**PROBLEM**
Report every line of the records that contains the word "structures".

**Dataset items**
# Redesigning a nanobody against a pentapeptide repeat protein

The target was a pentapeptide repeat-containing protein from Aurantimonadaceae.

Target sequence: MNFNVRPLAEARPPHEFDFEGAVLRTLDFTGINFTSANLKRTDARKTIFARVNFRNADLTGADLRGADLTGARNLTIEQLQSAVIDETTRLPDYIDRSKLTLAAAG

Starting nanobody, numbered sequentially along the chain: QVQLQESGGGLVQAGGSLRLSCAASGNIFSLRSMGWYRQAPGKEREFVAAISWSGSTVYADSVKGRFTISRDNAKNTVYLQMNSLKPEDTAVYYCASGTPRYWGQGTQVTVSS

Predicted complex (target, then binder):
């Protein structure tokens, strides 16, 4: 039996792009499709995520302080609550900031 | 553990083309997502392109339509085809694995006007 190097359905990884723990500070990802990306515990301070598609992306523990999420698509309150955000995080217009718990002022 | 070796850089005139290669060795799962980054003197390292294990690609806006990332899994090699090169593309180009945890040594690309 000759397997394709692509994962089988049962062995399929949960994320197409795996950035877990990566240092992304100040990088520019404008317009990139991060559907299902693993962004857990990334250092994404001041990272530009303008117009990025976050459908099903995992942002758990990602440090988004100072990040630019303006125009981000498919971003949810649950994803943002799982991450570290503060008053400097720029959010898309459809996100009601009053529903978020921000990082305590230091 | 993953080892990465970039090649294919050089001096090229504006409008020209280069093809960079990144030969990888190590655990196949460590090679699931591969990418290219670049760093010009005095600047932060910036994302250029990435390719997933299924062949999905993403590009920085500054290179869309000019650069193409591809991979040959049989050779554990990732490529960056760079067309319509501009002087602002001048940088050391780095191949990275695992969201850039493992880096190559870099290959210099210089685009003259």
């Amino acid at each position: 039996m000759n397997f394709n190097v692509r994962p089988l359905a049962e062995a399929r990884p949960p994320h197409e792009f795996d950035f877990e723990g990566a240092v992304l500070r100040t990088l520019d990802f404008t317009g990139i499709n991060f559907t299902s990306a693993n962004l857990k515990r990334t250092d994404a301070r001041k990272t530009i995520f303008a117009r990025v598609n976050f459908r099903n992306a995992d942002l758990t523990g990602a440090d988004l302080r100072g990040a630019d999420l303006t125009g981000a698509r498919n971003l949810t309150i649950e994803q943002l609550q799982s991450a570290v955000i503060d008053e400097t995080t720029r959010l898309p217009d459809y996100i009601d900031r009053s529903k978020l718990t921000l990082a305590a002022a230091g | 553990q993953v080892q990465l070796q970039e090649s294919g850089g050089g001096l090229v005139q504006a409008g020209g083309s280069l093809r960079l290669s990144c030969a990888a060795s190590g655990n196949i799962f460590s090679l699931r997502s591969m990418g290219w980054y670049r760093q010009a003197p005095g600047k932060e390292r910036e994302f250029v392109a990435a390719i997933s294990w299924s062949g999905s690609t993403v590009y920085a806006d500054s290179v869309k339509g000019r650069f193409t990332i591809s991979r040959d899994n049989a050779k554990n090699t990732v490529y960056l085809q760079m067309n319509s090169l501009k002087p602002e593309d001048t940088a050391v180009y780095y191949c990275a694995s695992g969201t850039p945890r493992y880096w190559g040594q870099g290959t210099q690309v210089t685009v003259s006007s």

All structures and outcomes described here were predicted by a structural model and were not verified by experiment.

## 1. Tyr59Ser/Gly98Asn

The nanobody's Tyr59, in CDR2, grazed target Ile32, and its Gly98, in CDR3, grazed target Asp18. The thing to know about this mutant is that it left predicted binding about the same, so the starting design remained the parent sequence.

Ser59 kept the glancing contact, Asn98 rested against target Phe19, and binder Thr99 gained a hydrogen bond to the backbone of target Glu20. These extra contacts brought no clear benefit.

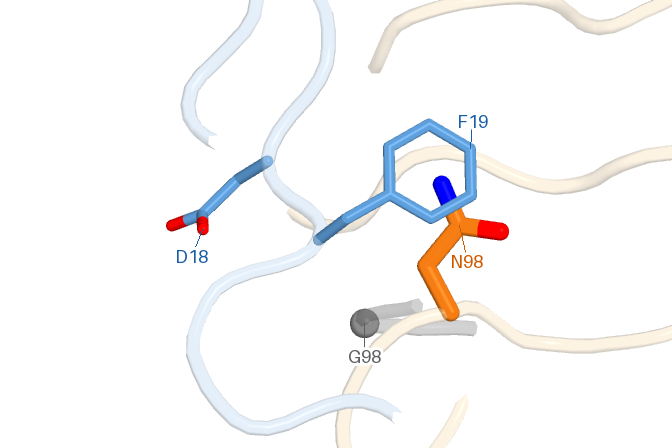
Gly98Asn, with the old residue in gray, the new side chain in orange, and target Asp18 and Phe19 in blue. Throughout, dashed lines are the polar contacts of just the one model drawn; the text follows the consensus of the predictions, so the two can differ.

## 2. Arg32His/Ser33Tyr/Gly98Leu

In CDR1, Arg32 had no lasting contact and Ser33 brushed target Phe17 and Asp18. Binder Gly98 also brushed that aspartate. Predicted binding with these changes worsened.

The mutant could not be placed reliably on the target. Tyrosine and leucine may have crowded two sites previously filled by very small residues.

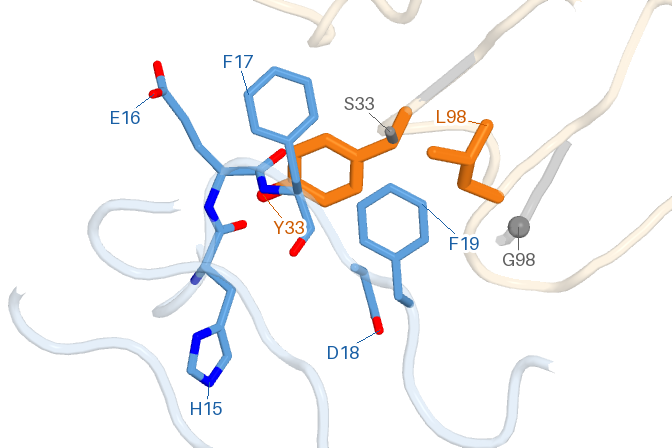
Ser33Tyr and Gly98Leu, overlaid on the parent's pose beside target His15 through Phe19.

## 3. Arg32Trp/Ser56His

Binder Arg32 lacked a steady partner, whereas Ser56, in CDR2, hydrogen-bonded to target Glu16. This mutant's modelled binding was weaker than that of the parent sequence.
--
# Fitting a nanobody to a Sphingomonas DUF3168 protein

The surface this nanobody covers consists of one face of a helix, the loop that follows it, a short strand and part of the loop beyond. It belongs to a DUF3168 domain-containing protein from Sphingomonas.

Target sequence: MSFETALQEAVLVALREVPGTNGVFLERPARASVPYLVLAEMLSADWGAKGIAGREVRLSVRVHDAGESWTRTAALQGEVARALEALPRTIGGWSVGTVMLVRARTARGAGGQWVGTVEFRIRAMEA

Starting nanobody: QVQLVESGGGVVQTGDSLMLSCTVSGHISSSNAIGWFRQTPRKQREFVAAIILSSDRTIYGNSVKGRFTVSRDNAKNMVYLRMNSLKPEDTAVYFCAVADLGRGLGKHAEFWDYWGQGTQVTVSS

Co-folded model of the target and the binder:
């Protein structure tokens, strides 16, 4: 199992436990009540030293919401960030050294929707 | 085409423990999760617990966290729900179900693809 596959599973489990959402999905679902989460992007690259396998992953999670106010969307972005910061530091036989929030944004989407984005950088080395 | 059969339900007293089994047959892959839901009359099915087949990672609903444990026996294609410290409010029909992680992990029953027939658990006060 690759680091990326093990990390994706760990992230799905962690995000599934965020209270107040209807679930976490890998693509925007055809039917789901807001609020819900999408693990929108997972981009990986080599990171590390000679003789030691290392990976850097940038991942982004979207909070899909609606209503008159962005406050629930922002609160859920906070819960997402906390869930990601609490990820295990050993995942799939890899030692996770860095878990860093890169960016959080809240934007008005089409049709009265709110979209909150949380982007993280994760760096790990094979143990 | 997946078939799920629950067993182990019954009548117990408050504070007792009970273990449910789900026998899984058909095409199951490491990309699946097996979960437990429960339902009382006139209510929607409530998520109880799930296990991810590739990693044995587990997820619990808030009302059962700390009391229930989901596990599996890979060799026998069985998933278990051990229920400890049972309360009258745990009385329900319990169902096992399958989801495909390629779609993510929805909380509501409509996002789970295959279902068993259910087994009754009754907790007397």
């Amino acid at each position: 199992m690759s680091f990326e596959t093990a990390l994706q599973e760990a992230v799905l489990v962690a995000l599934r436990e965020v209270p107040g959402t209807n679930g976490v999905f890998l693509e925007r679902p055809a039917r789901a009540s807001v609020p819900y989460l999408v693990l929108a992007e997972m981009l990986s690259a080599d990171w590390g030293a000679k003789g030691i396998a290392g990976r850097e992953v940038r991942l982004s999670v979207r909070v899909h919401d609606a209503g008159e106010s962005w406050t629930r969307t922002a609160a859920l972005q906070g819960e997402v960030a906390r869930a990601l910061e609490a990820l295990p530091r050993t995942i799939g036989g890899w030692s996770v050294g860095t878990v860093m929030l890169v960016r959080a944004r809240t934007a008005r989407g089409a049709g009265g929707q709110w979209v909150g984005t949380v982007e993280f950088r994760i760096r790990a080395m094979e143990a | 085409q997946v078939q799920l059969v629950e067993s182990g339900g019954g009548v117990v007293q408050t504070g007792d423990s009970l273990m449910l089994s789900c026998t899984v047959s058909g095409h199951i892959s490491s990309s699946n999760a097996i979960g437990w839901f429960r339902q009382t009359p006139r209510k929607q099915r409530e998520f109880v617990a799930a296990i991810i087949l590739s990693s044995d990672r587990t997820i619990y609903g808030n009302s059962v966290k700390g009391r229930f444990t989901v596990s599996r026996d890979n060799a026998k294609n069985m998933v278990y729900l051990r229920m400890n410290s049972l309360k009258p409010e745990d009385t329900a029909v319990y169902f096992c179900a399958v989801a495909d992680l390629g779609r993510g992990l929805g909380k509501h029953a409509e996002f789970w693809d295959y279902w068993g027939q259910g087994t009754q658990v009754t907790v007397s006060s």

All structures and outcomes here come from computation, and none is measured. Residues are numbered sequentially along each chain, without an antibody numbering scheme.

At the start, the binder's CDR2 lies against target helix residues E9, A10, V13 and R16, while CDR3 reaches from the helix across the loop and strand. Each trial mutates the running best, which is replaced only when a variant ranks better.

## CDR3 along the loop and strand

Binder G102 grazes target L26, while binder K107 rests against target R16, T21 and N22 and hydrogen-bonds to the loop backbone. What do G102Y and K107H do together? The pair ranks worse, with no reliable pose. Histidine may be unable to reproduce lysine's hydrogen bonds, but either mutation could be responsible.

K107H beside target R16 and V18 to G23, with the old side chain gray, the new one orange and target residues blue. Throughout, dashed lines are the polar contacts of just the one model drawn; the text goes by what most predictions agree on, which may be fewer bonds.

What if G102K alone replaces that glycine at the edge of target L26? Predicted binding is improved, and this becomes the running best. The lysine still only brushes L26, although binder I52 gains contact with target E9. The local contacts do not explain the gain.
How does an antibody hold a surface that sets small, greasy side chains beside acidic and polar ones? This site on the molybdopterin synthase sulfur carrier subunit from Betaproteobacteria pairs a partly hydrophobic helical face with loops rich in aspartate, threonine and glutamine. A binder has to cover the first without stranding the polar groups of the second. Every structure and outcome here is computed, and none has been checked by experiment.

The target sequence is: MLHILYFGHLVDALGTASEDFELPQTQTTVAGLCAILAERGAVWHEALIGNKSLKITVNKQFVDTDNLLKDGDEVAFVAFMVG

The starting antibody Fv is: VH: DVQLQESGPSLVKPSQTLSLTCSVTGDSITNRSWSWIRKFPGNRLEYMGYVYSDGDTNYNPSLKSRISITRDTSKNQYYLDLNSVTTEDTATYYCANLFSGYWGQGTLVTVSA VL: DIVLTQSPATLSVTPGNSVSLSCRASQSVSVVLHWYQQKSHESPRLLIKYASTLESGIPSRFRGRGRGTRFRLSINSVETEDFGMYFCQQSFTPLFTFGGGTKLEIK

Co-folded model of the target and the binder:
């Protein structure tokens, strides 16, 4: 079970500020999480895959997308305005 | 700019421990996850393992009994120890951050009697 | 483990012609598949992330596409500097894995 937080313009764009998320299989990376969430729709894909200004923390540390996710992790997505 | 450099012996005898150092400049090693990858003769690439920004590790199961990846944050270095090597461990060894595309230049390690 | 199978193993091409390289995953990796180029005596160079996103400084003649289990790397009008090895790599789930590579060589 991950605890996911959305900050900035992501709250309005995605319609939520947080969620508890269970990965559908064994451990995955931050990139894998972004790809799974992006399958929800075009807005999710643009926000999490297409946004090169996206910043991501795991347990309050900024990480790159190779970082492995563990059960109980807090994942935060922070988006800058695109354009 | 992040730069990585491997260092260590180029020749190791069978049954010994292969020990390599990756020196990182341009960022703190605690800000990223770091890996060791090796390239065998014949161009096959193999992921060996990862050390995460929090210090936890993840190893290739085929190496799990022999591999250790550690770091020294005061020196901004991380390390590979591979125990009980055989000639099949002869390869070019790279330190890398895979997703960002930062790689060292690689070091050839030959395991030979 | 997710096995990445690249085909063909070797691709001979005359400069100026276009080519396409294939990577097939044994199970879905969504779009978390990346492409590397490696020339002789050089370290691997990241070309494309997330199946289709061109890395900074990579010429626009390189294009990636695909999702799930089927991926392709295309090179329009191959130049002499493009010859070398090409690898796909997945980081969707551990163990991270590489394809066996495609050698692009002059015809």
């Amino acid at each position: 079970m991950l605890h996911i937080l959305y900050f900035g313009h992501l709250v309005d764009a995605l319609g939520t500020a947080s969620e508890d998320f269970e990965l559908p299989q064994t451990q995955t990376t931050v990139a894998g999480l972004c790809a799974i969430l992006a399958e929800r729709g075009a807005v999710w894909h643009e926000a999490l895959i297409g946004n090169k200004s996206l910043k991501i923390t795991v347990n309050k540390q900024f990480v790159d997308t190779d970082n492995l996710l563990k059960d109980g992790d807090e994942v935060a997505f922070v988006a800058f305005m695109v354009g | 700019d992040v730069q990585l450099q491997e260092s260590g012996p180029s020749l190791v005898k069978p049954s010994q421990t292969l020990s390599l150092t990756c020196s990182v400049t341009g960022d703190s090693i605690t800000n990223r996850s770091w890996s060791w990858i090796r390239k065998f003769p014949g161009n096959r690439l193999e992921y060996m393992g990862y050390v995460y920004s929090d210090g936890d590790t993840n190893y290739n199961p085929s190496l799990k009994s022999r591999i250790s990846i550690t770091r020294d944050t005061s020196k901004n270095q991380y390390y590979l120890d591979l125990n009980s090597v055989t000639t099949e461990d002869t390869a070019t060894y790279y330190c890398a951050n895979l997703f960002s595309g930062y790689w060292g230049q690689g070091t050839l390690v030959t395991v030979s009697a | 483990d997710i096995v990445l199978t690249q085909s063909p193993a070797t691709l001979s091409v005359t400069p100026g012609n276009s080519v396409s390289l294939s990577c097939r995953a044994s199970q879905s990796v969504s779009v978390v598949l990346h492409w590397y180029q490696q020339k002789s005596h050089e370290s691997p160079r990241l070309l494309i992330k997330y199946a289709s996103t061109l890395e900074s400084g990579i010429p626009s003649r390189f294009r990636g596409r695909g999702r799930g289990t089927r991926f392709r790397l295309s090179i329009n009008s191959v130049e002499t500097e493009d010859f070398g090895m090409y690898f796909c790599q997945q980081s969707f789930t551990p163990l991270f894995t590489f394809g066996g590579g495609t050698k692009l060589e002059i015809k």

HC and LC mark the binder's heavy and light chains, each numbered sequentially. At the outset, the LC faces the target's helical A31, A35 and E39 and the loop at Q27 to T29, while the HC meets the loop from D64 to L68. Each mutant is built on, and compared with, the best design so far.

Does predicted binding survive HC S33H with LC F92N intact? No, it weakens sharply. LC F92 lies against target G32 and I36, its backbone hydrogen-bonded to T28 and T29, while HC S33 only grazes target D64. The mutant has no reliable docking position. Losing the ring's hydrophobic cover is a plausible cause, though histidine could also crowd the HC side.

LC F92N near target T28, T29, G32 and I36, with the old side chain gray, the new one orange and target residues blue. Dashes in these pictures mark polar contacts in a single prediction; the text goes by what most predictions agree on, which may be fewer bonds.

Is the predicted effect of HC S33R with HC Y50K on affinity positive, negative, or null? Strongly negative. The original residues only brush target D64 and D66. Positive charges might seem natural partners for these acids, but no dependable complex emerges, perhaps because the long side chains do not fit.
---
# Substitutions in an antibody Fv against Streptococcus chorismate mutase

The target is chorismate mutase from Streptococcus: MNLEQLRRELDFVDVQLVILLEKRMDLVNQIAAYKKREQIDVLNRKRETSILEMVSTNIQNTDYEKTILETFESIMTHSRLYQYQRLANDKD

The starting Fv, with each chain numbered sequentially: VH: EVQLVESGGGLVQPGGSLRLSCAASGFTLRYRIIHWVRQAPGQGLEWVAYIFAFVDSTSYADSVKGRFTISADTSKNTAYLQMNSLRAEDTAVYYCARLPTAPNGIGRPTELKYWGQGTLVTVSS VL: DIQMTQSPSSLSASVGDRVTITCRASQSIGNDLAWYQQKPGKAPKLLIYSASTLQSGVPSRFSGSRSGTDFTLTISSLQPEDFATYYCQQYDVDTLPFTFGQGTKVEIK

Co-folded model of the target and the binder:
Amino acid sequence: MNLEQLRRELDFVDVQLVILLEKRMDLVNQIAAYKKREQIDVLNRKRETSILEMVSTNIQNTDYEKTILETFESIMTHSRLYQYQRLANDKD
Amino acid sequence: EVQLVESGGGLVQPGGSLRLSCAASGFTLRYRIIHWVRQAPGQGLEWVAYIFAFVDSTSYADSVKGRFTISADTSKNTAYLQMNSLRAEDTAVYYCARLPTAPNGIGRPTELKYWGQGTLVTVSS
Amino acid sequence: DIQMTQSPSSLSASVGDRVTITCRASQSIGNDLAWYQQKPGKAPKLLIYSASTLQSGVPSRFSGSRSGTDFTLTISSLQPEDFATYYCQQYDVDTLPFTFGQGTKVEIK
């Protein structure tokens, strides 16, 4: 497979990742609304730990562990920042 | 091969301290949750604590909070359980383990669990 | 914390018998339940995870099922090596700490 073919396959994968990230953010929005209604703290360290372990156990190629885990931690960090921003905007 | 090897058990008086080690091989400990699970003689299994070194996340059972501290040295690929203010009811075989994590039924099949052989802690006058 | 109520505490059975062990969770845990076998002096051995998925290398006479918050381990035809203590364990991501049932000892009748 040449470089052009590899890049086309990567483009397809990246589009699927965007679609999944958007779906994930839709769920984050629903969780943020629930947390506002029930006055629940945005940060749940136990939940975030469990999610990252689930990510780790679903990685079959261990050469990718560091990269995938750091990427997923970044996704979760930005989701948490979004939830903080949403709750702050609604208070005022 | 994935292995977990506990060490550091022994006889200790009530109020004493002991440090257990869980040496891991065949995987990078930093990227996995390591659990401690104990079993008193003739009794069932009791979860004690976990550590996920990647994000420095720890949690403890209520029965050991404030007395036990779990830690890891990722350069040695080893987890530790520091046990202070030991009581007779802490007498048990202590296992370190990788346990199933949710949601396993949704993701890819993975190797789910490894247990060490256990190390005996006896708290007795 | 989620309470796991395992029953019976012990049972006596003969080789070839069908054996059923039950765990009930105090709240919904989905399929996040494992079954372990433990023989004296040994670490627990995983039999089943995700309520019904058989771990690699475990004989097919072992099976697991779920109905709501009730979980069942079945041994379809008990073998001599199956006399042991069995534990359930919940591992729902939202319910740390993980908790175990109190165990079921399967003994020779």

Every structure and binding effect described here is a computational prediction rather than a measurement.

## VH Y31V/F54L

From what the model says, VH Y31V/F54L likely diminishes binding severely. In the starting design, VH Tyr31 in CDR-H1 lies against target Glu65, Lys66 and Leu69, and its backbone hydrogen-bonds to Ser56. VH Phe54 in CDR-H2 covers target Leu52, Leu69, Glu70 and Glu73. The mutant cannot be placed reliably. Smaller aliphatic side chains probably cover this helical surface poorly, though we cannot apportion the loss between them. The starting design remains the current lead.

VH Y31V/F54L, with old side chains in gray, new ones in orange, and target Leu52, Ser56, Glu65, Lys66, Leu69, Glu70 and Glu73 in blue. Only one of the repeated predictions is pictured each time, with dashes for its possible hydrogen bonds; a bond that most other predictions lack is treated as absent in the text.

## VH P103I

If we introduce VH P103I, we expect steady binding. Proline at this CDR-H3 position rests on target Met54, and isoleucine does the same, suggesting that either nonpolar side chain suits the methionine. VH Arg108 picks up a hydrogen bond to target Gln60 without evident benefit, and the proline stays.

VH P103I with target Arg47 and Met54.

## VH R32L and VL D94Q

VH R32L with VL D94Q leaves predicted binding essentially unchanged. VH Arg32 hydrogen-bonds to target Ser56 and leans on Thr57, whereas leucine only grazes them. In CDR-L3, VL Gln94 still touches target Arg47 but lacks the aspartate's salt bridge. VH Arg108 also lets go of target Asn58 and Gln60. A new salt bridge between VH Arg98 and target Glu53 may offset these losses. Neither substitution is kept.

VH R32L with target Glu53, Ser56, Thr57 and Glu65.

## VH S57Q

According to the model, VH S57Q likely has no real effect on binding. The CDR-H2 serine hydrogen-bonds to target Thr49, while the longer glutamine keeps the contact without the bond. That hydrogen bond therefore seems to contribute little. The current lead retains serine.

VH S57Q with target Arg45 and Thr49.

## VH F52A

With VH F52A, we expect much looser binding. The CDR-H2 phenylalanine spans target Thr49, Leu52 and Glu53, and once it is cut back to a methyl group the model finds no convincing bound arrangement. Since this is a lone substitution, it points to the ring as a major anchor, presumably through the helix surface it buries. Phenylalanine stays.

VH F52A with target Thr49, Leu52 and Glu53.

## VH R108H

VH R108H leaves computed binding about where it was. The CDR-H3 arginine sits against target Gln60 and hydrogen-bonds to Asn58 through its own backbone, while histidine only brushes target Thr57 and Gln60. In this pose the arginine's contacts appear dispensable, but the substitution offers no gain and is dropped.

**YOUR RESPONSE**
All structures and outcomes described here were predicted by a structural model and were not verified by experiment.
All structures and outcomes here come from computation, and none is measured. Residues are numbered sequentially along each chain, without an antibody numbering scheme.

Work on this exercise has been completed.